__EXERCISE BRIEF__. Copy every line in the listing that contains "MGMLDWLHRPLHHRAVHVFRRAAECGDGERLAALLDPGVAVVVDAGDLEQPRIRVVHGAYEAIALLTHGMAAKPGLIIDERSVNAQAGLMLSRGGETIAAMTVDFTRGLISMVWIRLRPEKLRHWNEV".

__PROVIDED MATERIAL__.

━━━

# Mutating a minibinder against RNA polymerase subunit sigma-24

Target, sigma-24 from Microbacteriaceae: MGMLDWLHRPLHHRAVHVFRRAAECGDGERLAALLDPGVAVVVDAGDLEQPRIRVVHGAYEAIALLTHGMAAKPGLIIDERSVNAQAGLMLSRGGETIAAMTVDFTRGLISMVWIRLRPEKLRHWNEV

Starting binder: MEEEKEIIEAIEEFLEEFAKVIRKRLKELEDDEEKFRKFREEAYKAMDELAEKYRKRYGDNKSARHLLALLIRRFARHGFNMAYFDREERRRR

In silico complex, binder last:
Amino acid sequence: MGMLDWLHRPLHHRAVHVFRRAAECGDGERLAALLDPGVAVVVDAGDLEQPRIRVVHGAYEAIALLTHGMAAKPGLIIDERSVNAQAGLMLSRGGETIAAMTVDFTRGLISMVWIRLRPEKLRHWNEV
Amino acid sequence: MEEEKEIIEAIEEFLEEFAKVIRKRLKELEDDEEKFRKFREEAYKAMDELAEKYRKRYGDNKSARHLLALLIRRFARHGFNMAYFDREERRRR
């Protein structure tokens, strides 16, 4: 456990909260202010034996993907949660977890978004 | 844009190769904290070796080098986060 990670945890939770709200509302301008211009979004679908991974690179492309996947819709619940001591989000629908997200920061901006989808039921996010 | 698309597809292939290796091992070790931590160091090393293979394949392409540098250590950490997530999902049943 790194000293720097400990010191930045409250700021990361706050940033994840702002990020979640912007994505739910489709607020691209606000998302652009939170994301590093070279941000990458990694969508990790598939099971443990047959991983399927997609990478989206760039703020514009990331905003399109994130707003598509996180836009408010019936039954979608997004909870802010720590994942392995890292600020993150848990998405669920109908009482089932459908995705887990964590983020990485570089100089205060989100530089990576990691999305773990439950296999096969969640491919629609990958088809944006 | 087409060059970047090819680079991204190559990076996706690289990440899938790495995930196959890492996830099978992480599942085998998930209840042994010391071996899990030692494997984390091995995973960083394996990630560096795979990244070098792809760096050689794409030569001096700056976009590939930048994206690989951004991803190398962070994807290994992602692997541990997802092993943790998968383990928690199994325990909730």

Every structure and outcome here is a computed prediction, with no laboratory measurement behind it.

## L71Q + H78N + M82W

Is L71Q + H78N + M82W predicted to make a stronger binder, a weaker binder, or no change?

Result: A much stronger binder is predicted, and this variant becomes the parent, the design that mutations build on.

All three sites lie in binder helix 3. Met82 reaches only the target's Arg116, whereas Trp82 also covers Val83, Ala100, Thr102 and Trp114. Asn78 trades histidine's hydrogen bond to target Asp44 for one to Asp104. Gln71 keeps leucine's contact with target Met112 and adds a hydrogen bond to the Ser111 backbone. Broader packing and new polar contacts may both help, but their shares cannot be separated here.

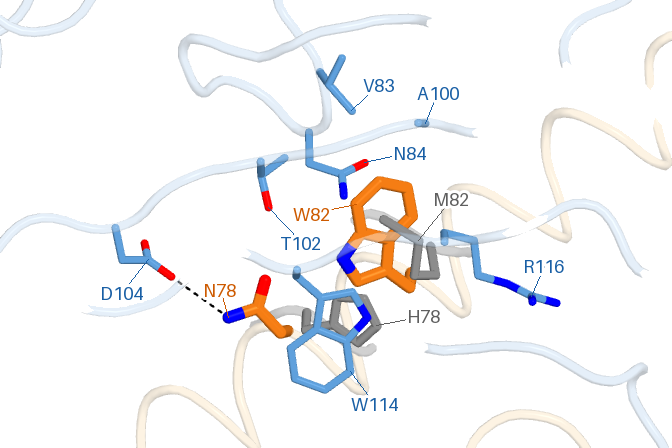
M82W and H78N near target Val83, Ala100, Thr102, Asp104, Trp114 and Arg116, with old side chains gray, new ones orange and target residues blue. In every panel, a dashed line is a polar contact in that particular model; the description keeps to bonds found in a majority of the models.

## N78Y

━━━

__WRITTEN RESPONSE__.
Target, sigma-24 from Microbacteriaceae: MGMLDWLHRPLHHRAVHVFRRAAECGDGERLAALLDPGVAVVVDAGDLEQPRIRVVHGAYEAIALLTHGMAAKPGLIIDERSVNAQAGLMLSRGGETIAAMTVDFTRGLISMVWIRLRPEKLRHWNEV
Amino acid sequence: MGMLDWLHRPLHHRAVHVFRRAAECGDGERLAALLDPGVAVVVDAGDLEQPRIRVVHGAYEAIALLTHGMAAKPGLIIDERSVNAQAGLMLSRGGETIAAMTVDFTRGLISMVWIRLRPEKLRHWNEV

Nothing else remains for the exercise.